The health IT field is changing rapidly as new technologies emerge and patient preferences shift to become more consumer-focused. This means the need for technology will evolve to meet the needs of healthcare organizations as they look to deliver care more efficiently and effectively. 

Below, three CIOs from health systems across the country weigh in on how they think the field will change and grow in the next three to five years.

Note: Their responses have been lightly edited for clarity and length.

Joshua Glandorf. CIO of UC San Diego Health: I think the focus is going to be more on patient engagement — how do we connect with them, and how do we understand their needs proactively? 

We've been fairly reactive today and with COVID, we've been very reactive. But I think it's allowed us to understand our customer base and our patient base a bit more so that we can be more thoughtful about how we engage them. 

We're starting to be more thoughtful about how we get in front of them, how we communicate with them and how we provide a service that's on par with ordering something from Amazon. 

So we need to make things quick, easy and something that provides some enjoyment.

I think there's also going to be an aspect of [artificial intelligence] that comes into this that allows us to better leverage our data in a thoughtful way so that we can proactively understand what patients need and when they don't understand something. 

Sophy Lu. CIO of Northwell Health (New Hyde Park, N.Y.): Since the pandemic, healthcare technology has been in the center of attention with lots of emerging tech, digital startups and portfolios. I see this evolving and will continue to refine and mature in collaboration with health system pilots, clinical and workflow acumen. We will also harness the power of data, advance sciences to use it, map it, orchestrate it, and non-traditional players will continue to disrupt healthcare and bring new expectations and experiences to personalize care delivery and wellness. 

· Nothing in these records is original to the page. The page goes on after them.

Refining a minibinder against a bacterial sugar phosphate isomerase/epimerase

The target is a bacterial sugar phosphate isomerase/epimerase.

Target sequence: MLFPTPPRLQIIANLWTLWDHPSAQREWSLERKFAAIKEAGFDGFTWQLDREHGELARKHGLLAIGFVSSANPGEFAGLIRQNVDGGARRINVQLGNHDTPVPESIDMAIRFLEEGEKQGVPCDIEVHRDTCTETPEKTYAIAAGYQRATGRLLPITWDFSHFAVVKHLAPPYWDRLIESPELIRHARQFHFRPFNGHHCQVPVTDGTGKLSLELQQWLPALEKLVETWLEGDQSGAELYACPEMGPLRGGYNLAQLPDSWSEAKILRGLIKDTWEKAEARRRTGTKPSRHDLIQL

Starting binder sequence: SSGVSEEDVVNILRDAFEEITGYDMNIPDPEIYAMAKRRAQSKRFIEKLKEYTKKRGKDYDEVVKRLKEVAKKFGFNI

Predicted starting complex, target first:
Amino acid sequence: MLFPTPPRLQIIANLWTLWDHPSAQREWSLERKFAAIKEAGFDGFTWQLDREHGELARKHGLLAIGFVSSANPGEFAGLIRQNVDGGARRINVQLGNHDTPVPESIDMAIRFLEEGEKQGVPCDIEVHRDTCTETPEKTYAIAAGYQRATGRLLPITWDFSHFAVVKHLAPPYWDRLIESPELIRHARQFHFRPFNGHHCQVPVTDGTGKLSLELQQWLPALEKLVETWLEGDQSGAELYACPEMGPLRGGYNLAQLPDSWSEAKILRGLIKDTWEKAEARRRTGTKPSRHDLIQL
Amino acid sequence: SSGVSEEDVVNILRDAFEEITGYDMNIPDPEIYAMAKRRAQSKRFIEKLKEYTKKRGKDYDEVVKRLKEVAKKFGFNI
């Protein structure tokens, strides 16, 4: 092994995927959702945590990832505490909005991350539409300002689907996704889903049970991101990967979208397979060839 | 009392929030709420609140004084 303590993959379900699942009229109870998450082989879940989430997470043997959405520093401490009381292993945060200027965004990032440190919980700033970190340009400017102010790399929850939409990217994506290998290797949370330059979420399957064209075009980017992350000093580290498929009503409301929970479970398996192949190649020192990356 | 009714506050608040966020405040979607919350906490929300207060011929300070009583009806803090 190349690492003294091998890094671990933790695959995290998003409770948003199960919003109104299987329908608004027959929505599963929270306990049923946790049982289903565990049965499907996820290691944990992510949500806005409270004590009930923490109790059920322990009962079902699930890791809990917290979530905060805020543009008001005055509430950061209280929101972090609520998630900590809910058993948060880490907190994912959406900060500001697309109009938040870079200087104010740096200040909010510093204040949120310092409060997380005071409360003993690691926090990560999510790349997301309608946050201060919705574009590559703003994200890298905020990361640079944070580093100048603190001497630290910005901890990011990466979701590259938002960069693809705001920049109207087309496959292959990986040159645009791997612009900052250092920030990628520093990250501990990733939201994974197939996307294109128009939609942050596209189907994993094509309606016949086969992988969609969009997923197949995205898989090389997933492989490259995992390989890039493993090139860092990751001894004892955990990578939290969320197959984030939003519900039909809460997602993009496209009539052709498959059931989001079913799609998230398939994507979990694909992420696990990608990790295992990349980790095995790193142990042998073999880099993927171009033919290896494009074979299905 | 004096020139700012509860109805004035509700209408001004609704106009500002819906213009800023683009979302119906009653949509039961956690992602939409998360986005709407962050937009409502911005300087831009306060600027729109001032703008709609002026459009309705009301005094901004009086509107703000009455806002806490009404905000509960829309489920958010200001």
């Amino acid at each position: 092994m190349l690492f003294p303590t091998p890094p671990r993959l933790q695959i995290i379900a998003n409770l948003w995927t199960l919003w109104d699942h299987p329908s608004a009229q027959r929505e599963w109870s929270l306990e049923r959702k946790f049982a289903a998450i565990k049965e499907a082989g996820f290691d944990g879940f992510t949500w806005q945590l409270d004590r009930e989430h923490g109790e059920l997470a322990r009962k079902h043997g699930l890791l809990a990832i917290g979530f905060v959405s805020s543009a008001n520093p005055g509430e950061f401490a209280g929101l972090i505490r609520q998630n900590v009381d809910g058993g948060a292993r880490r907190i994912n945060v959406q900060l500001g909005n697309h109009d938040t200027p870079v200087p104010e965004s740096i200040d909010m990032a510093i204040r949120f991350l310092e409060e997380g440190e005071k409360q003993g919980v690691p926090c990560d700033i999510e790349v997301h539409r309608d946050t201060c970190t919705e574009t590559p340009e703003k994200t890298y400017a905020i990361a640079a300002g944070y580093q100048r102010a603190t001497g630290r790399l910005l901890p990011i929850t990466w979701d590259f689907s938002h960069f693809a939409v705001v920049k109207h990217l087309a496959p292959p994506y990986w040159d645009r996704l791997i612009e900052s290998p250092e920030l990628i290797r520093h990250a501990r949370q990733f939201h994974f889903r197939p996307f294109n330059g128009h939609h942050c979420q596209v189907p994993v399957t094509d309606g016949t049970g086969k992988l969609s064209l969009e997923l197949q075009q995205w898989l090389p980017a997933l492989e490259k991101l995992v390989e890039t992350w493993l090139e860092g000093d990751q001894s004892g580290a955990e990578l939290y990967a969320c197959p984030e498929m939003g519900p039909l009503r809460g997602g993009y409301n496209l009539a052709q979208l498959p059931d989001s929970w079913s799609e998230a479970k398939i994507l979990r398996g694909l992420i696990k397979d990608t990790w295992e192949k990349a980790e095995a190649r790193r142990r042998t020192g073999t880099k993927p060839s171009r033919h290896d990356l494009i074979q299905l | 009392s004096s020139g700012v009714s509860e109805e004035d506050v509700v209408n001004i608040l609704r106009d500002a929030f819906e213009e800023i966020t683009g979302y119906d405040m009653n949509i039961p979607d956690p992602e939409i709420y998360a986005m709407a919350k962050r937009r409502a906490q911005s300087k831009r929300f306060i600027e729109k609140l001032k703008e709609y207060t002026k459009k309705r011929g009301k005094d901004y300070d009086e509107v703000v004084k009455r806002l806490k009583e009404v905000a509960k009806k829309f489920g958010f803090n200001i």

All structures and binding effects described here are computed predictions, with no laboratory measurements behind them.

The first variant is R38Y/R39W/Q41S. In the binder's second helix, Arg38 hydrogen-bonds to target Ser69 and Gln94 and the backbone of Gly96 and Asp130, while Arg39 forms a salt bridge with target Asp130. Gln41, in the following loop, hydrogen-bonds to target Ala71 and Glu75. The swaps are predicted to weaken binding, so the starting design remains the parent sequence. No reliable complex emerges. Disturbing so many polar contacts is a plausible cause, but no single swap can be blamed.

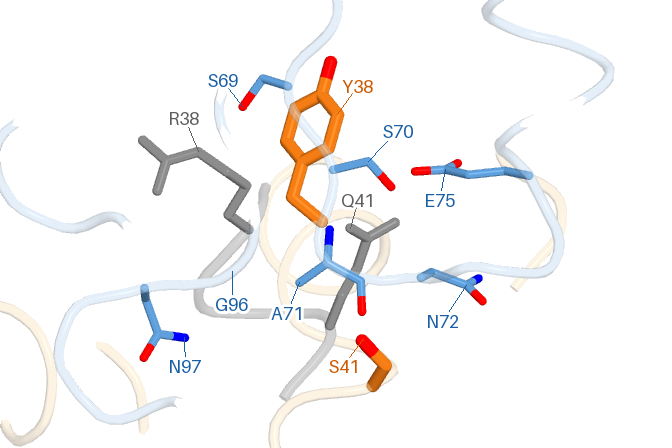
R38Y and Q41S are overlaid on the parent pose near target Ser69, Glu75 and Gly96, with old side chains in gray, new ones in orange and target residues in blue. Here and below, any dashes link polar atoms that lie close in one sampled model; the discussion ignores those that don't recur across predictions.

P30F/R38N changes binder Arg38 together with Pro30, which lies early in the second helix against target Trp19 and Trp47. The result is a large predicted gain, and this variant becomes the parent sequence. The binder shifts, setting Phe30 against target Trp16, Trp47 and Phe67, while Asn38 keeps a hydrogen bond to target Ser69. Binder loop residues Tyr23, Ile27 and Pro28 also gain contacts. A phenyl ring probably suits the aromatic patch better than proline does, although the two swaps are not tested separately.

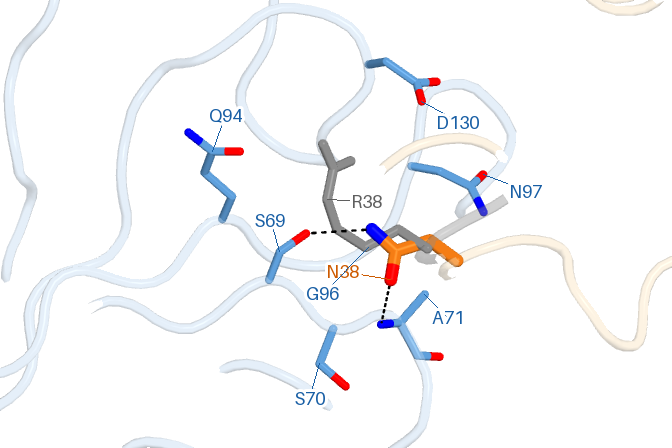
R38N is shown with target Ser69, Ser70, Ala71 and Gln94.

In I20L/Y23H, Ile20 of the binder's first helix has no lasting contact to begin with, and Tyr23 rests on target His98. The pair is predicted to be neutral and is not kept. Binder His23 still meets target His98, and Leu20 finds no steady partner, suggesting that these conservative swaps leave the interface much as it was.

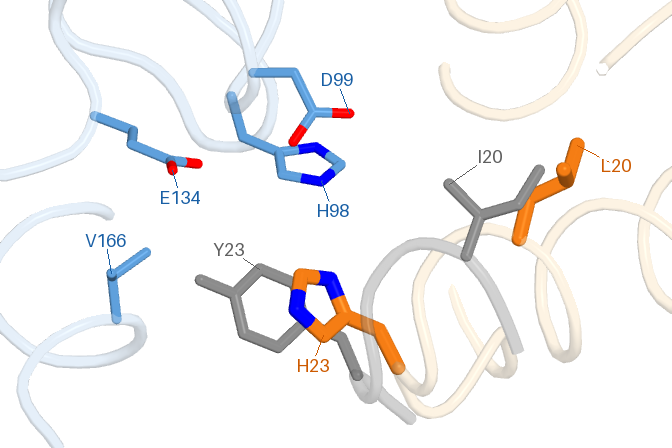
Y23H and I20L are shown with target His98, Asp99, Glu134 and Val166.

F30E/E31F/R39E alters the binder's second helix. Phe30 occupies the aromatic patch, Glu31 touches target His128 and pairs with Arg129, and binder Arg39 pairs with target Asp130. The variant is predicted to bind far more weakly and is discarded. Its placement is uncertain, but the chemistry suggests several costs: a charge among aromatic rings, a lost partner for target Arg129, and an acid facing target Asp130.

It is a pivotal time for transformation. Healthcare, technology and adjacent functions (e.g., pharma, government, payer, research, etc.) need to collaborate and elevate pieces and ultimately an entire tapestry of services for every touch, for everyone.

It's also so important that as tech evolves we do not lose the human touch, privacy and quality of the care product.

Bobbie Byrne, MD. CIO of Advocate Aurora Health (Downers Grove, Ill., and Milwaukee): Some of the things that we have been talking about for years is how do we get the patient to the right place, the right venue, to the right clinician at the right time. 

And as an industry, we've not been able to move the needle on this as much as I would like. 

I think we are on the precipice of being able to really do some exciting things in this arena and that is because people finally got used to telemedicine, asynchronous and electronic communication during COVID. 

This helped us realize that this is an efficient way to take care of patients and in some ways is the superior way to take care of a patient. 

We did home monitoring of COVID patients using a pulse oximeter and a tablet and one nurse was able to monitor several hundred patients remotely. 

We now do that for our home health patients as well as with patients suffering from other chronic illnesses, and I think that we could now probably start to do that at scale.

Two or three years from now, if we're back to the same old same way where everybody gets in their car and drives to the physician office for everything, I think we will have missed out on an opportunity.